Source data
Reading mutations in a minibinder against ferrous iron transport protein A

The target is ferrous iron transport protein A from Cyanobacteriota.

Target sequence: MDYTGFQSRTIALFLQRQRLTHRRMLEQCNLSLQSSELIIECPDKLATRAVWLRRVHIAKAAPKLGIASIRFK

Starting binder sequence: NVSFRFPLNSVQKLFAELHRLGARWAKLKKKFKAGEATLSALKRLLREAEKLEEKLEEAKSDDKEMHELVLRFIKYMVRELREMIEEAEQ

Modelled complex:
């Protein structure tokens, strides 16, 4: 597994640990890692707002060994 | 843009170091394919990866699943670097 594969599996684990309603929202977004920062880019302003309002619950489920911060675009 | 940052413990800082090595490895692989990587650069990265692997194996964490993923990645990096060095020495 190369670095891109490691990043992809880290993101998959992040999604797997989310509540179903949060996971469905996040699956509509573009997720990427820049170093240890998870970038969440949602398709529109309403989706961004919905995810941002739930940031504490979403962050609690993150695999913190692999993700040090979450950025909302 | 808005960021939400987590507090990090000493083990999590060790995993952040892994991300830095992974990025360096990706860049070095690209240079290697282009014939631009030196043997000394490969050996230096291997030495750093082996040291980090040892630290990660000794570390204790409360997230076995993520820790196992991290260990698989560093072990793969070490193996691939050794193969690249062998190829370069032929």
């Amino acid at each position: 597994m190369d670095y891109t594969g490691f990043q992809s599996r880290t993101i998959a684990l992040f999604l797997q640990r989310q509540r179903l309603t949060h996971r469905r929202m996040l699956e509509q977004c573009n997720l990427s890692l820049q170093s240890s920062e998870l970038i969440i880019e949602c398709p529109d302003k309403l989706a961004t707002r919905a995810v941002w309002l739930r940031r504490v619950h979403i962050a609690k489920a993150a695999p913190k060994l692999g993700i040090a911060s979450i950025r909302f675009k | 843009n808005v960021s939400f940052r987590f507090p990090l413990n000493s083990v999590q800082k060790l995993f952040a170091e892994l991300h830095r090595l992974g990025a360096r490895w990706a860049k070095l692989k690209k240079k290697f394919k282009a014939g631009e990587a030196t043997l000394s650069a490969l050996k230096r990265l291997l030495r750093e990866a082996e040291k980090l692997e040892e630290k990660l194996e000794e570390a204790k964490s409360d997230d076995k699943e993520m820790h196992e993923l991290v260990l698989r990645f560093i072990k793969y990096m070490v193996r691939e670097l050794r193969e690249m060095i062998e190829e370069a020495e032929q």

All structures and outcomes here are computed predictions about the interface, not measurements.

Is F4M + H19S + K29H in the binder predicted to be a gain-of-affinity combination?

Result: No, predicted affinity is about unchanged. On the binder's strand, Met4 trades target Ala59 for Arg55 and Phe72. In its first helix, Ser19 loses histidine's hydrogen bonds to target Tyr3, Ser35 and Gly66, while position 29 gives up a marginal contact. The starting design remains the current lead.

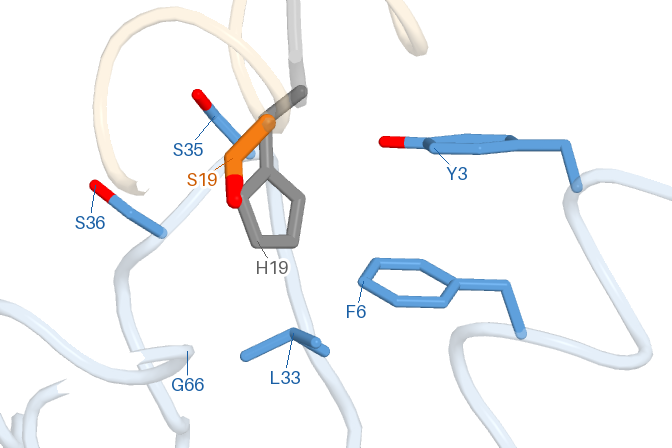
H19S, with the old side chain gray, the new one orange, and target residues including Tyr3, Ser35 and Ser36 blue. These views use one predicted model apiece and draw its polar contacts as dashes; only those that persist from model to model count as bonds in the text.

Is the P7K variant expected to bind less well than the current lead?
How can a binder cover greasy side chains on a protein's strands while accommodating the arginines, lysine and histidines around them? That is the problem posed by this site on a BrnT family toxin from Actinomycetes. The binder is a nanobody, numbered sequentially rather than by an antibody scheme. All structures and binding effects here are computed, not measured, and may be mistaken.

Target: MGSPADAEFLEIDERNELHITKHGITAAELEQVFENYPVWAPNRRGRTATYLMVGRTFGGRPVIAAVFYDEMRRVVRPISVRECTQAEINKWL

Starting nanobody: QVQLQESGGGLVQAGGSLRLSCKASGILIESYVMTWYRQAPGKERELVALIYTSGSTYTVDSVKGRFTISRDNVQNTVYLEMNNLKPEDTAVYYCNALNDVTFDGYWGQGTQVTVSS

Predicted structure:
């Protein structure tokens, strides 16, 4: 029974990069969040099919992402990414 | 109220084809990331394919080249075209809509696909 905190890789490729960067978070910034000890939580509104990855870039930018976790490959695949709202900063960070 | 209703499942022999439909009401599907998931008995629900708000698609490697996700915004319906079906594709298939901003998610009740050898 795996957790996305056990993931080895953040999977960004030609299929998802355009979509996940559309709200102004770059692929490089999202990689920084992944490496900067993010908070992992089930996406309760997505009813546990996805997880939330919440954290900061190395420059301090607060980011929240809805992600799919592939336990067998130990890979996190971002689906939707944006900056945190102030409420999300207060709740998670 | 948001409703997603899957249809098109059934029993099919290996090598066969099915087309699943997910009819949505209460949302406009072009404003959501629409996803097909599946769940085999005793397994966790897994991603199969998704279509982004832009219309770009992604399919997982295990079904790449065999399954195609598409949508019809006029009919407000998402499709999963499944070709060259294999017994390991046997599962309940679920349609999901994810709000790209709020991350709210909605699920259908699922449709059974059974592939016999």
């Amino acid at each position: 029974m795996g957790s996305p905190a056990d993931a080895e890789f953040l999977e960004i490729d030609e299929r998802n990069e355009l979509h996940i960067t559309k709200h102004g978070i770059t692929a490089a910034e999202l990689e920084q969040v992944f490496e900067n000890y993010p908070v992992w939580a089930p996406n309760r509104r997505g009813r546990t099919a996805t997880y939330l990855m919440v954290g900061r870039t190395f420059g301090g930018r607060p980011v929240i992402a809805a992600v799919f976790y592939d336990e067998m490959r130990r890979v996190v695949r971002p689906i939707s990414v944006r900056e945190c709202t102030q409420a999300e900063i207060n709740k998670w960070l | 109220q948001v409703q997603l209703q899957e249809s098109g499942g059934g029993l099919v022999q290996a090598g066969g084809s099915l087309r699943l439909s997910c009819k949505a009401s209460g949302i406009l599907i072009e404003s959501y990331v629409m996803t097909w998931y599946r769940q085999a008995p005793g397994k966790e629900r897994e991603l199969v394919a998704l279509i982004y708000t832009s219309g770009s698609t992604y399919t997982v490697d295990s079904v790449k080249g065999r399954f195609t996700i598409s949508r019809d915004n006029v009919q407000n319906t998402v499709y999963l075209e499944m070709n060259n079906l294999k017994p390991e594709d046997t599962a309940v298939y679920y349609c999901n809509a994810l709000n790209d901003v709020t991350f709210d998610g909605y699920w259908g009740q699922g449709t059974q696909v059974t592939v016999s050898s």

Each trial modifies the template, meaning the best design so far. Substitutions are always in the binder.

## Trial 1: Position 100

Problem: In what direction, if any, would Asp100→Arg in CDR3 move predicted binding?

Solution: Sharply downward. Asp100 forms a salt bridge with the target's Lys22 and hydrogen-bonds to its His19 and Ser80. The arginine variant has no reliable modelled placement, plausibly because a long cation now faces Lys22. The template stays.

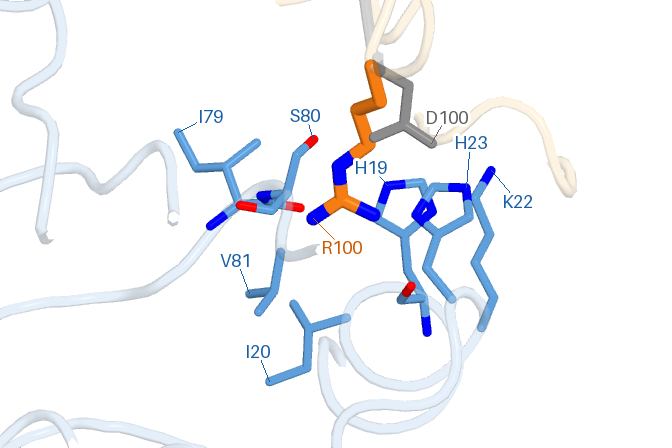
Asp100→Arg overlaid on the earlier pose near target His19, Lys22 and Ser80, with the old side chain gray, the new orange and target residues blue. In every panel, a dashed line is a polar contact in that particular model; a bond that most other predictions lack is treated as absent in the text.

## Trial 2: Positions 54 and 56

◆ What is needed: When a record holds a picture, leave that picture out; copy the rest verbatim.

◆ Your solution:
Reading mutations in a minibinder against ferrous iron transport protein A

The target is ferrous iron transport protein A from Cyanobacteriota.

Target sequence: MDYTGFQSRTIALFLQRQRLTHRRMLEQCNLSLQSSELIIECPDKLATRAVWLRRVHIAKAAPKLGIASIRFK

Starting binder sequence: NVSFRFPLNSVQKLFAELHRLGARWAKLKKKFKAGEATLSALKRLLREAEKLEEKLEEAKSDDKEMHELVLRFIKYMVRELREMIEEAEQ

Modelled complex:
């Protein structure tokens, strides 16, 4: 597994640990890692707002060994 | 843009170091394919990866699943670097 594969599996684990309603929202977004920062880019302003309002619950489920911060675009 | 940052413990800082090595490895692989990587650069990265692997194996964490993923990645990096060095020495 190369670095891109490691990043992809880290993101998959992040999604797997989310509540179903949060996971469905996040699956509509573009997720990427820049170093240890998870970038969440949602398709529109309403989706961004919905995810941002739930940031504490979403962050609690993150695999913190692999993700040090979450950025909302 | 808005960021939400987590507090990090000493083990999590060790995993952040892994991300830095992974990025360096990706860049070095690209240079290697282009014939631009030196043997000394490969050996230096291997030495750093082996040291980090040892630290990660000794570390204790409360997230076995993520820790196992991290260990698989560093072990793969070490193996691939050794193969690249062998190829370069032929």
């Amino acid at each position: 597994m190369d670095y891109t594969g490691f990043q992809s599996r880290t993101i998959a684990l992040f999604l797997q640990r989310q509540r179903l309603t949060h996971r469905r929202m996040l699956e509509q977004c573009n997720l990427s890692l820049q170093s240890s920062e998870l970038i969440i880019e949602c398709p529109d302003k309403l989706a961004t707002r919905a995810v941002w309002l739930r940031r504490v619950h979403i962050a609690k489920a993150a695999p913190k060994l692999g993700i040090a911060s979450i950025r909302f675009k | 843009n808005v960021s939400f940052r987590f507090p990090l413990n000493s083990v999590q800082k060790l995993f952040a170091e892994l991300h830095r090595l992974g990025a360096r490895w990706a860049k070095l692989k690209k240079k290697f394919k282009a014939g631009e990587a030196t043997l000394s650069a490969l050996k230096r990265l291997l030495r750093e990866a082996e040291k980090l692997e040892e630290k990660l194996e000794e570390a204790k964490s409360d997230d076995k699943e993520m820790h196992e993923l991290v260990l698989r990645f560093i072990k793969y990096m070490v193996r691939e670097l050794r193969e690249m060095i062998e190829e370069a020495e032929q």

All structures and outcomes here are computed predictions about the interface, not measurements.

Is F4M + H19S + K29H in the binder predicted to be a gain-of-affinity combination?

Result: No, predicted affinity is about unchanged. On the binder's strand, Met4 trades target Ala59 for Arg55 and Phe72. In its first helix, Ser19 loses histidine's hydrogen bonds to target Tyr3, Ser35 and Gly66, while position 29 gives up a marginal contact. The starting design remains the current lead.

H19S, with the old side chain gray, the new one orange, and target residues including Tyr3, Ser35 and Ser36 blue. These views use one predicted model apiece and draw its polar contacts as dashes; only those that persist from model to model count as bonds in the text.

Is the P7K variant expected to bind less well than the current lead?
How can a binder cover greasy side chains on a protein's strands while accommodating the arginines, lysine and histidines around them? That is the problem posed by this site on a BrnT family toxin from Actinomycetes. The binder is a nanobody, numbered sequentially rather than by an antibody scheme. All structures and binding effects here are computed, not measured, and may be mistaken.

Target: MGSPADAEFLEIDERNELHITKHGITAAELEQVFENYPVWAPNRRGRTATYLMVGRTFGGRPVIAAVFYDEMRRVVRPISVRECTQAEINKWL

Starting nanobody: QVQLQESGGGLVQAGGSLRLSCKASGILIESYVMTWYRQAPGKERELVALIYTSGSTYTVDSVKGRFTISRDNVQNTVYLEMNNLKPEDTAVYYCNALNDVTFDGYWGQGTQVTVSS

Predicted structure:
């Protein structure tokens, strides 16, 4: 029974990069969040099919992402990414 | 109220084809990331394919080249075209809509696909 905190890789490729960067978070910034000890939580509104990855870039930018976790490959695949709202900063960070 | 209703499942022999439909009401599907998931008995629900708000698609490697996700915004319906079906594709298939901003998610009740050898 795996957790996305056990993931080895953040999977960004030609299929998802355009979509996940559309709200102004770059692929490089999202990689920084992944490496900067993010908070992992089930996406309760997505009813546990996805997880939330919440954290900061190395420059301090607060980011929240809805992600799919592939336990067998130990890979996190971002689906939707944006900056945190102030409420999300207060709740998670 | 948001409703997603899957249809098109059934029993099919290996090598066969099915087309699943997910009819949505209460949302406009072009404003959501629409996803097909599946769940085999005793397994966790897994991603199969998704279509982004832009219309770009992604399919997982295990079904790449065999399954195609598409949508019809006029009919407000998402499709999963499944070709060259294999017994390991046997599962309940679920349609999901994810709000790209709020991350709210909605699920259908699922449709059974059974592939016999």
């Amino acid at each position: 029974m795996g957790s996305p905190a056990d993931a080895e890789f953040l999977e960004i490729d030609e299929r998802n990069e355009l979509h996940i960067t559309k709200h102004g978070i770059t692929a490089a910034e999202l990689e920084q969040v992944f490496e900067n000890y993010p908070v992992w939580a089930p996406n309760r509104r997505g009813r546990t099919a996805t997880y939330l990855m919440v954290g900061r870039t190395f420059g301090g930018r607060p980011v929240i992402a809805a992600v799919f976790y592939d336990e067998m490959r130990r890979v996190v695949r971002p689906i939707s990414v944006r900056e945190c709202t102030q409420a999300e900063i207060n709740k998670w960070l | 109220q948001v409703q997603l209703q899957e249809s098109g499942g059934g029993l099919v022999q290996a090598g066969g084809s099915l087309r699943l439909s997910c009819k949505a009401s209460g949302i406009l599907i072009e404003s959501y990331v629409m996803t097909w998931y599946r769940q085999a008995p005793g397994k966790e629900r897994e991603l199969v394919a998704l279509i982004y708000t832009s219309g770009s698609t992604y399919t997982v490697d295990s079904v790449k080249g065999r399954f195609t996700i598409s949508r019809d915004n006029v009919q407000n319906t998402v499709y999963l075209e499944m070709n060259n079906l294999k017994p390991e594709d046997t599962a309940v298939y679920y349609c999901n809509a994810l709000n790209d901003v709020t991350f709210d998610g909605y699920w259908g009740q699922g449709t059974q696909v059974t592939v016999s050898s």

Each trial modifies the template, meaning the best design so far. Substitutions are always in the binder.

## Trial 1: Position 100

Problem: In what direction, if any, would Asp100→Arg in CDR3 move predicted binding?

Solution: Sharply downward. Asp100 forms a salt bridge with the target's Lys22 and hydrogen-bonds to its His19 and Ser80. The arginine variant has no reliable modelled placement, plausibly because a long cation now faces Lys22. The template stays.

Asp100→Arg overlaid on the earlier pose near target His19, Lys22 and Ser80, with the old side chain gray, the new orange and target residues blue. In every panel, a dashed line is a polar contact in that particular model; a bond that most other predictions lack is treated as absent in the text.

## Trial 2: Positions 54 and 56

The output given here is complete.